Go West, young man [whose job it is to install solar panels]
As we neared graduating time at art school in Brooklyn, we students began dividing into two camps: Stayers and Leavers, with the former ready to seek their fortunes in NYC, and the latter scattering across the globe in pursuit of work. My friend Helena, a Stayer and an Art Direction major, worried about the NYC real estate market: "What if I can't find an apartment," she fretted, "with southern light?"
That southern exposures yield the most sunlight during the day is well-known among every architect, interiors photographer and loft-seeking artist in the Northern Hemisphere. Slightly less well-known is that northern exposures supposedly reveal truer colors. But now it's another direction that's coming into play concerning the sun, and that direction is west.
The Pecan Street Research Institute, based at the University of Texas at Austin, has determined that Northern-Hemisphere solar panels need to face west in order to maximize their potential. This goes against all common sense, as it is southern exposure that yields the most hours of sunlight during the day. But a study of 50 homes in the Austin area found that the ones with west-facing panels fared far better.

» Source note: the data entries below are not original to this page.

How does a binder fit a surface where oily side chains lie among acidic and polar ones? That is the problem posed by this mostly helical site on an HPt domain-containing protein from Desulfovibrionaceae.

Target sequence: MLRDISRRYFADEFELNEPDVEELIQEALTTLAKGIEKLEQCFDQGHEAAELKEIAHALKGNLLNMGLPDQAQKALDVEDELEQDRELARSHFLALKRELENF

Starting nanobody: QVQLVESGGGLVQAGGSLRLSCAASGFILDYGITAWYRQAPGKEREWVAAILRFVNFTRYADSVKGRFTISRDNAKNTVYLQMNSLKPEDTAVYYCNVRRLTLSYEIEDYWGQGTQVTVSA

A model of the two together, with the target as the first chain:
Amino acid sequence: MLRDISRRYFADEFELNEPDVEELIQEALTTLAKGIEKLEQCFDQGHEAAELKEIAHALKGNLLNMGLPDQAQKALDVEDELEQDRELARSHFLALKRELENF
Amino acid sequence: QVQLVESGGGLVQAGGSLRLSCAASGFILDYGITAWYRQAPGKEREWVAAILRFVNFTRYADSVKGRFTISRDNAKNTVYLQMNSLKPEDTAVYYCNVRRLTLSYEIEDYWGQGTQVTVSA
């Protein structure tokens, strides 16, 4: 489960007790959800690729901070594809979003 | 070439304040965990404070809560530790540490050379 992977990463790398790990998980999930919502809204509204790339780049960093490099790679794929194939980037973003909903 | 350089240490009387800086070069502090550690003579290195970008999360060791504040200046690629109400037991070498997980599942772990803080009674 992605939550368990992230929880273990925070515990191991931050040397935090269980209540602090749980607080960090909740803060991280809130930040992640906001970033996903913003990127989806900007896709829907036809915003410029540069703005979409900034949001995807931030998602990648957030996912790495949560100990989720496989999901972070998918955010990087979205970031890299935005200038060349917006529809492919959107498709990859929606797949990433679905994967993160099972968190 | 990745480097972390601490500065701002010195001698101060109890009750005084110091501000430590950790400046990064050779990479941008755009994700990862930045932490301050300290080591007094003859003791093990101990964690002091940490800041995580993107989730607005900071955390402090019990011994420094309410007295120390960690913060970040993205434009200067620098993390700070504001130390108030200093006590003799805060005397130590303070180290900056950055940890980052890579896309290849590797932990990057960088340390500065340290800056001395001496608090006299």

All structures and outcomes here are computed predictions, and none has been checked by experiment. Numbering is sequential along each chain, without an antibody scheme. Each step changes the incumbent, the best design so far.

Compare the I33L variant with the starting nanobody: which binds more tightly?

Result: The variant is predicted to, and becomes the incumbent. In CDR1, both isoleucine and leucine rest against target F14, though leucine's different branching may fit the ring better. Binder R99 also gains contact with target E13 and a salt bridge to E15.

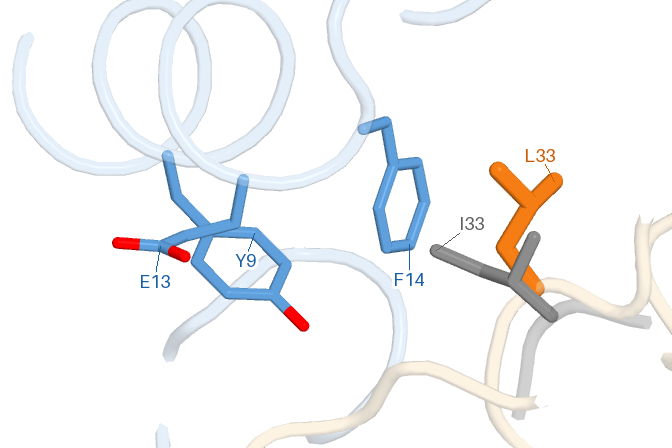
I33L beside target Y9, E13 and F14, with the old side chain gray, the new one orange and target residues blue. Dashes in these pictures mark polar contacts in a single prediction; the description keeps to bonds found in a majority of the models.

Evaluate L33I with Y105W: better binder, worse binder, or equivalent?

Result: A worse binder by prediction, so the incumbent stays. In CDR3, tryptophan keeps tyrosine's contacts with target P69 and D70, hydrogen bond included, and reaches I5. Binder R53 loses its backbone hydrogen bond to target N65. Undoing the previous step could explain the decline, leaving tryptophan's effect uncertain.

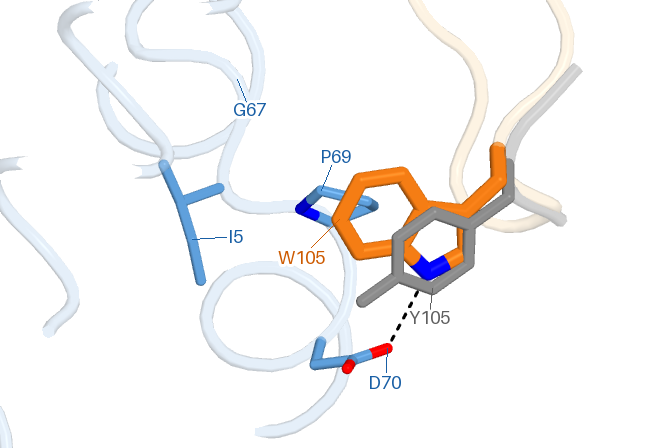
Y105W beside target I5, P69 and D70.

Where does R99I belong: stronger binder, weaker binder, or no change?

Why? The answer is to do with the humans living inside the houses, not the panels themselves. Peak electricity demand in that region is defined as 3pm to 7pm--exactly when the sun is in the west. That means west-facing panels produced almost 50% more juice during the hours when it counts most, which led to a 65% peak reduction (versus the 54% peak reduction of a south-facing solar panel). Following on that, Quartz opines, "Most of the world's solar panels are facing the wrong direction."
"There's no other residential demand response tool generating 60 percent reductions," PCRI CEO Brewster McCracken told Green Tech Media. "Those are pretty extraordinary peak reductions."
I'm of the opinion that more people enjoy watching sunsets than sunrises. Solar panels, it seems, ought to follow suit.